Assignment: Write out, from the entries below, exactly the lines that run between the lines holding "Q51Y with target" and "## 11. L41W", inclusive, and stop there.
[Given data Boundary: Start]
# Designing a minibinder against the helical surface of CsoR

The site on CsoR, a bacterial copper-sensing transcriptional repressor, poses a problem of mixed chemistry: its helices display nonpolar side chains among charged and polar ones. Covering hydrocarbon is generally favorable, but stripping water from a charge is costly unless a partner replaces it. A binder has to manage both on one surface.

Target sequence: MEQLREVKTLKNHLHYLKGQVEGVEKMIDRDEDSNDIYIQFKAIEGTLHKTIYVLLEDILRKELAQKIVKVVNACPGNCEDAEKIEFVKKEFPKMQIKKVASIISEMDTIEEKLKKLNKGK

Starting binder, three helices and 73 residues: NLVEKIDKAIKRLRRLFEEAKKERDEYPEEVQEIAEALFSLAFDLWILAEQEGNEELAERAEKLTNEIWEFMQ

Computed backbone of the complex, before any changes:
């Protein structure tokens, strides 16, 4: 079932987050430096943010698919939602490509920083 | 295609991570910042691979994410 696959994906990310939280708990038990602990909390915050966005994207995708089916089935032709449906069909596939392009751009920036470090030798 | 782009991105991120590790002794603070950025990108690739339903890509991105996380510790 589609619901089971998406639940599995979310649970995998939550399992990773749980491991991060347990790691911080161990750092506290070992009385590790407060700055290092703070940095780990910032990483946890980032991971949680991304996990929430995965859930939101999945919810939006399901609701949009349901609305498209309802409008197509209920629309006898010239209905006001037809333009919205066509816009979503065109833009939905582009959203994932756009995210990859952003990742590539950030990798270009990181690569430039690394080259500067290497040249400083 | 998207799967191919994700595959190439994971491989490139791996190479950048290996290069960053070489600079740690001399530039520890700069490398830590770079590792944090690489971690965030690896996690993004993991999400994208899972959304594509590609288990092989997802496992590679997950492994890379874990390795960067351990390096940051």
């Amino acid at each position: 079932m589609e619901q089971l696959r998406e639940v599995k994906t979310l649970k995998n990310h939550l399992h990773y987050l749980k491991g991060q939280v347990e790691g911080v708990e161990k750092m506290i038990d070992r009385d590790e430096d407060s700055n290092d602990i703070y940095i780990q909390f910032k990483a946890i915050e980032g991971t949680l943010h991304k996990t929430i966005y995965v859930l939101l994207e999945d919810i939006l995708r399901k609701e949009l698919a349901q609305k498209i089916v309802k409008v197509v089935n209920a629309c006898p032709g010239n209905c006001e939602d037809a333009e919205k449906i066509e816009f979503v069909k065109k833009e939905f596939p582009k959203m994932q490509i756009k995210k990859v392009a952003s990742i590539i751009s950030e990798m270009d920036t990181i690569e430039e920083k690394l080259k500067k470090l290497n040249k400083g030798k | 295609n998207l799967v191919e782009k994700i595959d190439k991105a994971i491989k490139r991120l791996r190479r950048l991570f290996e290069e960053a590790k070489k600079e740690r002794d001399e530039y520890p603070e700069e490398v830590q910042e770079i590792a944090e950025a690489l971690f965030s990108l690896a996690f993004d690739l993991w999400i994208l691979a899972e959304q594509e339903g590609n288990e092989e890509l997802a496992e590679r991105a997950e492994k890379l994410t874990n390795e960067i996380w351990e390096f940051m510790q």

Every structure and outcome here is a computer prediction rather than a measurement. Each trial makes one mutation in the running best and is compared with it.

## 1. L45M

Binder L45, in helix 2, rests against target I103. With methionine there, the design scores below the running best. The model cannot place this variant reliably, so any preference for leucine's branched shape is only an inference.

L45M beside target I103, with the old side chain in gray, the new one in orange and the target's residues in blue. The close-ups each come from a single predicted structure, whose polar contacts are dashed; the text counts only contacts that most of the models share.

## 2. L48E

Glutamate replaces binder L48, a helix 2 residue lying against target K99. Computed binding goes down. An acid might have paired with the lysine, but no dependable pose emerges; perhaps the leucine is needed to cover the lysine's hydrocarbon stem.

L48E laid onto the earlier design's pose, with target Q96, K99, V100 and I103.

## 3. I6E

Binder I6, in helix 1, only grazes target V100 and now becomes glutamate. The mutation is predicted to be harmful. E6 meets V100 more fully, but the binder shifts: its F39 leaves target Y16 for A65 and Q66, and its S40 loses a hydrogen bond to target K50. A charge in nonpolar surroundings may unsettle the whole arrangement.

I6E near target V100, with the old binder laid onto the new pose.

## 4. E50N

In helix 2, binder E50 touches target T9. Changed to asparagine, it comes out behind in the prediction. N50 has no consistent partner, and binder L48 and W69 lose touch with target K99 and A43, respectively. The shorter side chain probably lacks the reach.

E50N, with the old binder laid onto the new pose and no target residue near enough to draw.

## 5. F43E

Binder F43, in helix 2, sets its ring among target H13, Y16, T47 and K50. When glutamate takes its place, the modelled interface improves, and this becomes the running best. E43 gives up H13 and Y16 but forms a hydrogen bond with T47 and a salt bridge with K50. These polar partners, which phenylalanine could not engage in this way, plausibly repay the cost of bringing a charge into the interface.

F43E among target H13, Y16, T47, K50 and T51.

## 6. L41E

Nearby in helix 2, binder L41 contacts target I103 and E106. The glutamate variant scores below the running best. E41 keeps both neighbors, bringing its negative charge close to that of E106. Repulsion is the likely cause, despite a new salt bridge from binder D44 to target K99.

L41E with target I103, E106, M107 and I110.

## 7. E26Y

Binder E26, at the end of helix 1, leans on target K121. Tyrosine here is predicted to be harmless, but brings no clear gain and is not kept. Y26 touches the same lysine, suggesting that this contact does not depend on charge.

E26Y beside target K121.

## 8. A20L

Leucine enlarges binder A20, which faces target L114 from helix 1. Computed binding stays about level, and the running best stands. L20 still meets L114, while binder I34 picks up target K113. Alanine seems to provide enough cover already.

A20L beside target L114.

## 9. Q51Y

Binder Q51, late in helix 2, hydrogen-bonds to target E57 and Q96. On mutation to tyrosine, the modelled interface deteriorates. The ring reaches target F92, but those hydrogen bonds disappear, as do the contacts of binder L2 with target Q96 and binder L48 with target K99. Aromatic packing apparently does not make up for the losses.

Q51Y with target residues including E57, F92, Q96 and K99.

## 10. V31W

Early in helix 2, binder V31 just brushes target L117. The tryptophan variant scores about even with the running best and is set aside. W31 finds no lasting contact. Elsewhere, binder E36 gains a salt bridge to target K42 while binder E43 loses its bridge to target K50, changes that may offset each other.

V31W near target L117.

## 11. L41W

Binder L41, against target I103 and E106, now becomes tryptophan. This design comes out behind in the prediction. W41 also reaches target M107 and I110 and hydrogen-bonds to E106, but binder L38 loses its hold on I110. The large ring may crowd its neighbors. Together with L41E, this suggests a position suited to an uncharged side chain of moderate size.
[Given data Boundary: End]
Written answer:
Q51Y with target residues including E57, F92, Q96 and K99.

## 10. V31W

Early in helix 2, binder V31 just brushes target L117. The tryptophan variant scores about even with the running best and is set aside. W31 finds no lasting contact. Elsewhere, binder E36 gains a salt bridge to target K42 while binder E43 loses its bridge to target K50, changes that may offset each other.

V31W near target L117.

## 11. L41W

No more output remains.